Saved entries:

-------------------------

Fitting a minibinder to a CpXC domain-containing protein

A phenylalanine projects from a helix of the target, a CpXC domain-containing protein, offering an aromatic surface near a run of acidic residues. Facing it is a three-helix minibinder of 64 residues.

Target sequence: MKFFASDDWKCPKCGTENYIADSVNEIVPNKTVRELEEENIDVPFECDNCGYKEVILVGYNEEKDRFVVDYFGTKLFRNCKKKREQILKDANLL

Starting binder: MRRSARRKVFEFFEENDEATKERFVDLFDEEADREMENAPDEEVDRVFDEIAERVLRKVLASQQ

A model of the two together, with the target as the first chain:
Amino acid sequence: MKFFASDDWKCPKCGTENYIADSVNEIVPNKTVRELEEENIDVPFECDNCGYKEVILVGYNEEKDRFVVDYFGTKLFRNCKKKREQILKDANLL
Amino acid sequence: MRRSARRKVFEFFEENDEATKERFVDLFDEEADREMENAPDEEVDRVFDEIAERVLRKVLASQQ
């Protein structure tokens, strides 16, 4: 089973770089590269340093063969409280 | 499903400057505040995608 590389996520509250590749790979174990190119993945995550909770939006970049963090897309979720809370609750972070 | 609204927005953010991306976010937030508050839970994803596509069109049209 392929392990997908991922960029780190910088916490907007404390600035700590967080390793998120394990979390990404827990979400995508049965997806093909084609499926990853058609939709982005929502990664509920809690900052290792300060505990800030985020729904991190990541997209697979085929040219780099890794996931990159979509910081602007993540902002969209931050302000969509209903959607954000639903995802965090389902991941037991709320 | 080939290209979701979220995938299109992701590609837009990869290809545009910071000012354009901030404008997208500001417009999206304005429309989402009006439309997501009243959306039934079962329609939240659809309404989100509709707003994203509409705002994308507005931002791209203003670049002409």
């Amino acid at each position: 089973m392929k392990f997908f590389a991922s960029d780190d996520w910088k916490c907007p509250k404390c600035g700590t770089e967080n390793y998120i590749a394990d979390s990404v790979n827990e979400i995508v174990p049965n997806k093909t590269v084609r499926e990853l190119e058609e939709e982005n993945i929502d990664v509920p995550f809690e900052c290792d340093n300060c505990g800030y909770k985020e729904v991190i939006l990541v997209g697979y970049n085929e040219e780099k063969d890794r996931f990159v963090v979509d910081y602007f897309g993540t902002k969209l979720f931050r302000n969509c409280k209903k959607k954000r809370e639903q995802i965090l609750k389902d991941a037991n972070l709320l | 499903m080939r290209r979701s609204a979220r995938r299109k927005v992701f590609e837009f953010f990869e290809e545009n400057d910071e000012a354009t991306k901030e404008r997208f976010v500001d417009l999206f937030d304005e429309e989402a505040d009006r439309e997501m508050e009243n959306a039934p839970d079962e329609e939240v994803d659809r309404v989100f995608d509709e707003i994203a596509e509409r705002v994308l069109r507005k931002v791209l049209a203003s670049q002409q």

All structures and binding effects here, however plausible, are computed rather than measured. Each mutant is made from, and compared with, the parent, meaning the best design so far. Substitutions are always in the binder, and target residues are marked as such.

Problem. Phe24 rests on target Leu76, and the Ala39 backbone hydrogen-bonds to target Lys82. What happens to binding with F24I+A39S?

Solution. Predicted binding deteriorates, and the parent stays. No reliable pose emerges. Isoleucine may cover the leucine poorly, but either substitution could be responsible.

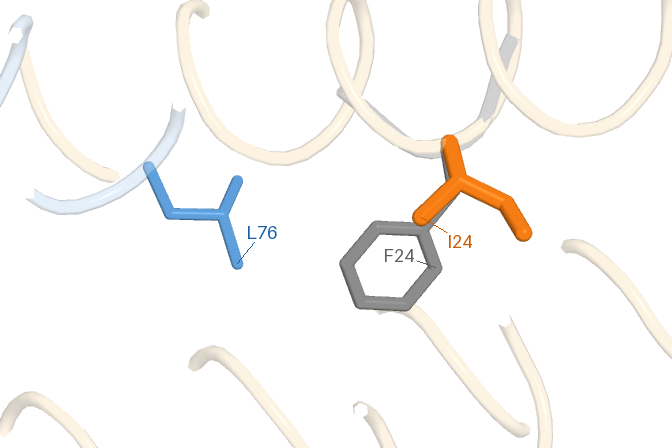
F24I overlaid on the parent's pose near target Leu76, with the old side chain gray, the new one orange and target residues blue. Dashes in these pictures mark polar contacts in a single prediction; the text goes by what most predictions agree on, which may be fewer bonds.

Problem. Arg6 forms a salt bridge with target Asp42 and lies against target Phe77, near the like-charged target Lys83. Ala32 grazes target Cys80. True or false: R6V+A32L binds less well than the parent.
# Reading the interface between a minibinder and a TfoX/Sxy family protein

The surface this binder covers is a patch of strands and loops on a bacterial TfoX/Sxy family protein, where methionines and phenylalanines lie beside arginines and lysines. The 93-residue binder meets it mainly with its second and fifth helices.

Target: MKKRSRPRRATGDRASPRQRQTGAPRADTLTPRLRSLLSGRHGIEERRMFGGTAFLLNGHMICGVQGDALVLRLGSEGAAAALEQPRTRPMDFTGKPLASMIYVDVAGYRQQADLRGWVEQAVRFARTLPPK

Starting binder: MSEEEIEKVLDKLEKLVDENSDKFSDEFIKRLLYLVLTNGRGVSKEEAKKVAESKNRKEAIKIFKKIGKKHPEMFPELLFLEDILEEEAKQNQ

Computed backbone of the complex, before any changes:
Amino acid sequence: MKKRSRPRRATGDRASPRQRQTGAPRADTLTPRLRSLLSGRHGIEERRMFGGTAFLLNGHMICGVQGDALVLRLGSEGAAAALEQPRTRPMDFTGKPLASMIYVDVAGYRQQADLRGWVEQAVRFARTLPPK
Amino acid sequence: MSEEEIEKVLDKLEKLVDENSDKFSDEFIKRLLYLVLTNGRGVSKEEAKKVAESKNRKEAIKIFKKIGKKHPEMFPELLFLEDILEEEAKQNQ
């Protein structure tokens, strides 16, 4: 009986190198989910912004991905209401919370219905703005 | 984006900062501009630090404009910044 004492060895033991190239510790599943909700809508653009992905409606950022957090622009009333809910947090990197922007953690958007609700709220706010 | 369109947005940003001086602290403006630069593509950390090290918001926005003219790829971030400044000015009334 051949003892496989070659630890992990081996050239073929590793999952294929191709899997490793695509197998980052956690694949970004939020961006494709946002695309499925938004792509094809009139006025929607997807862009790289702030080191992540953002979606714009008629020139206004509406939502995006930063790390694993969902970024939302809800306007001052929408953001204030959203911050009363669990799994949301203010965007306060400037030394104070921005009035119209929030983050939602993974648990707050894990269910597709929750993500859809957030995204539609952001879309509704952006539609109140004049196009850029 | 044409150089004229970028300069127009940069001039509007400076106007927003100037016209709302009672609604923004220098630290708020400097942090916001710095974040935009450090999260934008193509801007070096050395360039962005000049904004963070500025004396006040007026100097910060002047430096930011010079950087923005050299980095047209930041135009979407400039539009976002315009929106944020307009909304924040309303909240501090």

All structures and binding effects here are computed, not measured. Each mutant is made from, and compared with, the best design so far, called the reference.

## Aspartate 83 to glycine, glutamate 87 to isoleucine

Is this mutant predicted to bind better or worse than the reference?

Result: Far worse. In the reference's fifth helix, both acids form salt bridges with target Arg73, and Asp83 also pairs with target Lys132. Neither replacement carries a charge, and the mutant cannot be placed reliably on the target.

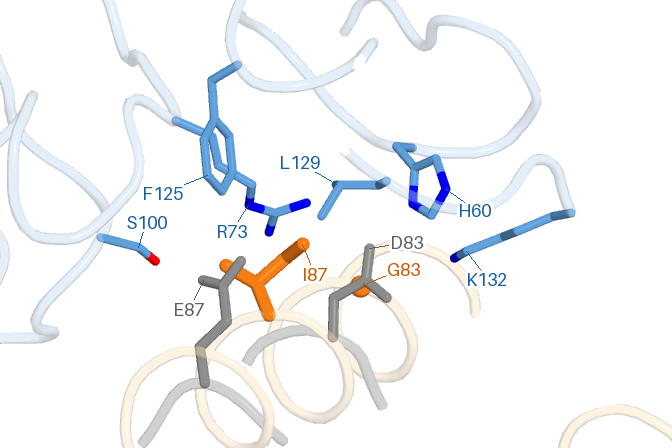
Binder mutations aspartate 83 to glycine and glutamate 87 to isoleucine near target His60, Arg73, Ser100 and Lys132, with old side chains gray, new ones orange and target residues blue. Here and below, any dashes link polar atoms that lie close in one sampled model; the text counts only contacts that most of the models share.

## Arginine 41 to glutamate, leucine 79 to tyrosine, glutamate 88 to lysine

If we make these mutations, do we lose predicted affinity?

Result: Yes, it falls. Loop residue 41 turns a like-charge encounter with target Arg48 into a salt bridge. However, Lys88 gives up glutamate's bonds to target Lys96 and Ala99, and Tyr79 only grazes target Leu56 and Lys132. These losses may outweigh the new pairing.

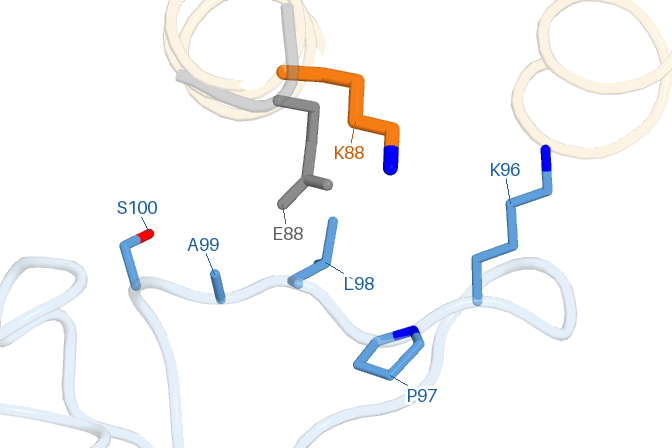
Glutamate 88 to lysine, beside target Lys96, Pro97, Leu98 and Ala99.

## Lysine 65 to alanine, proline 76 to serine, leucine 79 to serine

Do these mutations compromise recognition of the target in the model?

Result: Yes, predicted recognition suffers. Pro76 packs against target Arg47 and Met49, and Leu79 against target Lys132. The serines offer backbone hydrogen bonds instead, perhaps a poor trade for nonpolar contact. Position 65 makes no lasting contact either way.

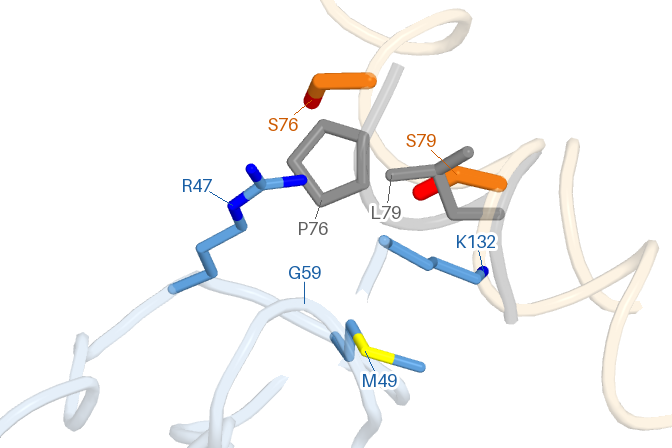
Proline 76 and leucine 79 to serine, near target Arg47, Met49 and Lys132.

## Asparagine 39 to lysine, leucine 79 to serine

-------------------------

## Your task
Please write out all the entries above exactly, but leave out the pictures.

## Result of the exercise
Fitting a minibinder to a CpXC domain-containing protein

A phenylalanine projects from a helix of the target, a CpXC domain-containing protein, offering an aromatic surface near a run of acidic residues. Facing it is a three-helix minibinder of 64 residues.

Target sequence: MKFFASDDWKCPKCGTENYIADSVNEIVPNKTVRELEEENIDVPFECDNCGYKEVILVGYNEEKDRFVVDYFGTKLFRNCKKKREQILKDANLL

Starting binder: MRRSARRKVFEFFEENDEATKERFVDLFDEEADREMENAPDEEVDRVFDEIAERVLRKVLASQQ

A model of the two together, with the target as the first chain:
Amino acid sequence: MKFFASDDWKCPKCGTENYIADSVNEIVPNKTVRELEEENIDVPFECDNCGYKEVILVGYNEEKDRFVVDYFGTKLFRNCKKKREQILKDANLL
Amino acid sequence: MRRSARRKVFEFFEENDEATKERFVDLFDEEADREMENAPDEEVDRVFDEIAERVLRKVLASQQ
């Protein structure tokens, strides 16, 4: 089973770089590269340093063969409280 | 499903400057505040995608 590389996520509250590749790979174990190119993945995550909770939006970049963090897309979720809370609750972070 | 609204927005953010991306976010937030508050839970994803596509069109049209 392929392990997908991922960029780190910088916490907007404390600035700590967080390793998120394990979390990404827990979400995508049965997806093909084609499926990853058609939709982005929502990664509920809690900052290792300060505990800030985020729904991190990541997209697979085929040219780099890794996931990159979509910081602007993540902002969209931050302000969509209903959607954000639903995802965090389902991941037991709320 | 080939290209979701979220995938299109992701590609837009990869290809545009910071000012354009901030404008997208500001417009999206304005429309989402009006439309997501009243959306039934079962329609939240659809309404989100509709707003994203509409705002994308507005931002791209203003670049002409």
């Amino acid at each position: 089973m392929k392990f997908f590389a991922s960029d780190d996520w910088k916490c907007p509250k404390c600035g700590t770089e967080n390793y998120i590749a394990d979390s990404v790979n827990e979400i995508v174990p049965n997806k093909t590269v084609r499926e990853l190119e058609e939709e982005n993945i929502d990664v509920p995550f809690e900052c290792d340093n300060c505990g800030y909770k985020e729904v991190i939006l990541v997209g697979y970049n085929e040219e780099k063969d890794r996931f990159v963090v979509d910081y602007f897309g993540t902002k969209l979720f931050r302000n969509c409280k209903k959607k954000r809370e639903q995802i965090l609750k389902d991941a037991n972070l709320l | 499903m080939r290209r979701s609204a979220r995938r299109k927005v992701f590609e837009f953010f990869e290809e545009n400057d910071e000012a354009t991306k901030e404008r997208f976010v500001d417009l999206f937030d304005e429309e989402a505040d009006r439309e997501m508050e009243n959306a039934p839970d079962e329609e939240v994803d659809r309404v989100f995608d509709e707003i994203a596509e509409r705002v994308l069109r507005k931002v791209l049209a203003s670049q002409q």

All structures and binding effects here, however plausible, are computed rather than measured. Each mutant is made from, and compared with, the parent, meaning the best design so far. Substitutions are always in the binder, and target residues are marked as such.

Problem. Phe24 rests on target Leu76, and the Ala39 backbone hydrogen-bonds to target Lys82. What happens to binding with F24I+A39S?

Solution. Predicted binding deteriorates, and the parent stays. No reliable pose emerges. Isoleucine may cover the leucine poorly, but either substitution could be responsible.

F24I overlaid on the parent's pose near target Leu76, with the old side chain gray, the new one orange and target residues blue. Dashes in these pictures mark polar contacts in a single prediction; the text goes by what most predictions agree on, which may be fewer bonds.

Problem. Arg6 forms a salt bridge with target Asp42 and lies against target Phe77, near the like-charged target Lys83. Ala32 grazes target Cys80. True or false: R6V+A32L binds less well than the parent.
# Reading the interface between a minibinder and a TfoX/Sxy family protein

The surface this binder covers is a patch of strands and loops on a bacterial TfoX/Sxy family protein, where methionines and phenylalanines lie beside arginines and lysines. The 93-residue binder meets it mainly with its second and fifth helices.

Target: MKKRSRPRRATGDRASPRQRQTGAPRADTLTPRLRSLLSGRHGIEERRMFGGTAFLLNGHMICGVQGDALVLRLGSEGAAAALEQPRTRPMDFTGKPLASMIYVDVAGYRQQADLRGWVEQAVRFARTLPPK

Starting binder: MSEEEIEKVLDKLEKLVDENSDKFSDEFIKRLLYLVLTNGRGVSKEEAKKVAESKNRKEAIKIFKKIGKKHPEMFPELLFLEDILEEEAKQNQ

Computed backbone of the complex, before any changes:
Amino acid sequence: MKKRSRPRRATGDRASPRQRQTGAPRADTLTPRLRSLLSGRHGIEERRMFGGTAFLLNGHMICGVQGDALVLRLGSEGAAAALEQPRTRPMDFTGKPLASMIYVDVAGYRQQADLRGWVEQAVRFARTLPPK
Amino acid sequence: MSEEEIEKVLDKLEKLVDENSDKFSDEFIKRLLYLVLTNGRGVSKEEAKKVAESKNRKEAIKIFKKIGKKHPEMFPELLFLEDILEEEAKQNQ
């Protein structure tokens, strides 16, 4: 009986190198989910912004991905209401919370219905703005 | 984006900062501009630090404009910044 004492060895033991190239510790599943909700809508653009992905409606950022957090622009009333809910947090990197922007953690958007609700709220706010 | 369109947005940003001086602290403006630069593509950390090290918001926005003219790829971030400044000015009334 051949003892496989070659630890992990081996050239073929590793999952294929191709899997490793695509197998980052956690694949970004939020961006494709946002695309499925938004792509094809009139006025929607997807862009790289702030080191992540953002979606714009008629020139206004509406939502995006930063790390694993969902970024939302809800306007001052929408953001204030959203911050009363669990799994949301203010965007306060400037030394104070921005009035119209929030983050939602993974648990707050894990269910597709929750993500859809957030995204539609952001879309509704952006539609109140004049196009850029 | 044409150089004229970028300069127009940069001039509007400076106007927003100037016209709302009672609604923004220098630290708020400097942090916001710095974040935009450090999260934008193509801007070096050395360039962005000049904004963070500025004396006040007026100097910060002047430096930011010079950087923005050299980095047209930041135009979407400039539009976002315009929106944020307009909304924040309303909240501090």

All structures and binding effects here are computed, not measured. Each mutant is made from, and compared with, the best design so far, called the reference.

## Aspartate 83 to glycine, glutamate 87 to isoleucine

Is this mutant predicted to bind better or worse than the reference?

Result: Far worse. In the reference's fifth helix, both acids form salt bridges with target Arg73, and Asp83 also pairs with target Lys132. Neither replacement carries a charge, and the mutant cannot be placed reliably on the target.

Binder mutations aspartate 83 to glycine and glutamate 87 to isoleucine near target His60, Arg73, Ser100 and Lys132, with old side chains gray, new ones orange and target residues blue. Here and below, any dashes link polar atoms that lie close in one sampled model; the text counts only contacts that most of the models share.

## Arginine 41 to glutamate, leucine 79 to tyrosine, glutamate 88 to lysine

If we make these mutations, do we lose predicted affinity?

Result: Yes, it falls. Loop residue 41 turns a like-charge encounter with target Arg48 into a salt bridge. However, Lys88 gives up glutamate's bonds to target Lys96 and Ala99, and Tyr79 only grazes target Leu56 and Lys132. These losses may outweigh the new pairing.

Glutamate 88 to lysine, beside target Lys96, Pro97, Leu98 and Ala99.

## Lysine 65 to alanine, proline 76 to serine, leucine 79 to serine

Do these mutations compromise recognition of the target in the model?

Result: Yes, predicted recognition suffers. Pro76 packs against target Arg47 and Met49, and Leu79 against target Lys132. The serines offer backbone hydrogen bonds instead, perhaps a poor trade for nonpolar contact. Position 65 makes no lasting contact either way.

Proline 76 and leucine 79 to serine, near target Arg47, Met49 and Lys132.

## Asparagine 39 to lysine, leucine 79 to serine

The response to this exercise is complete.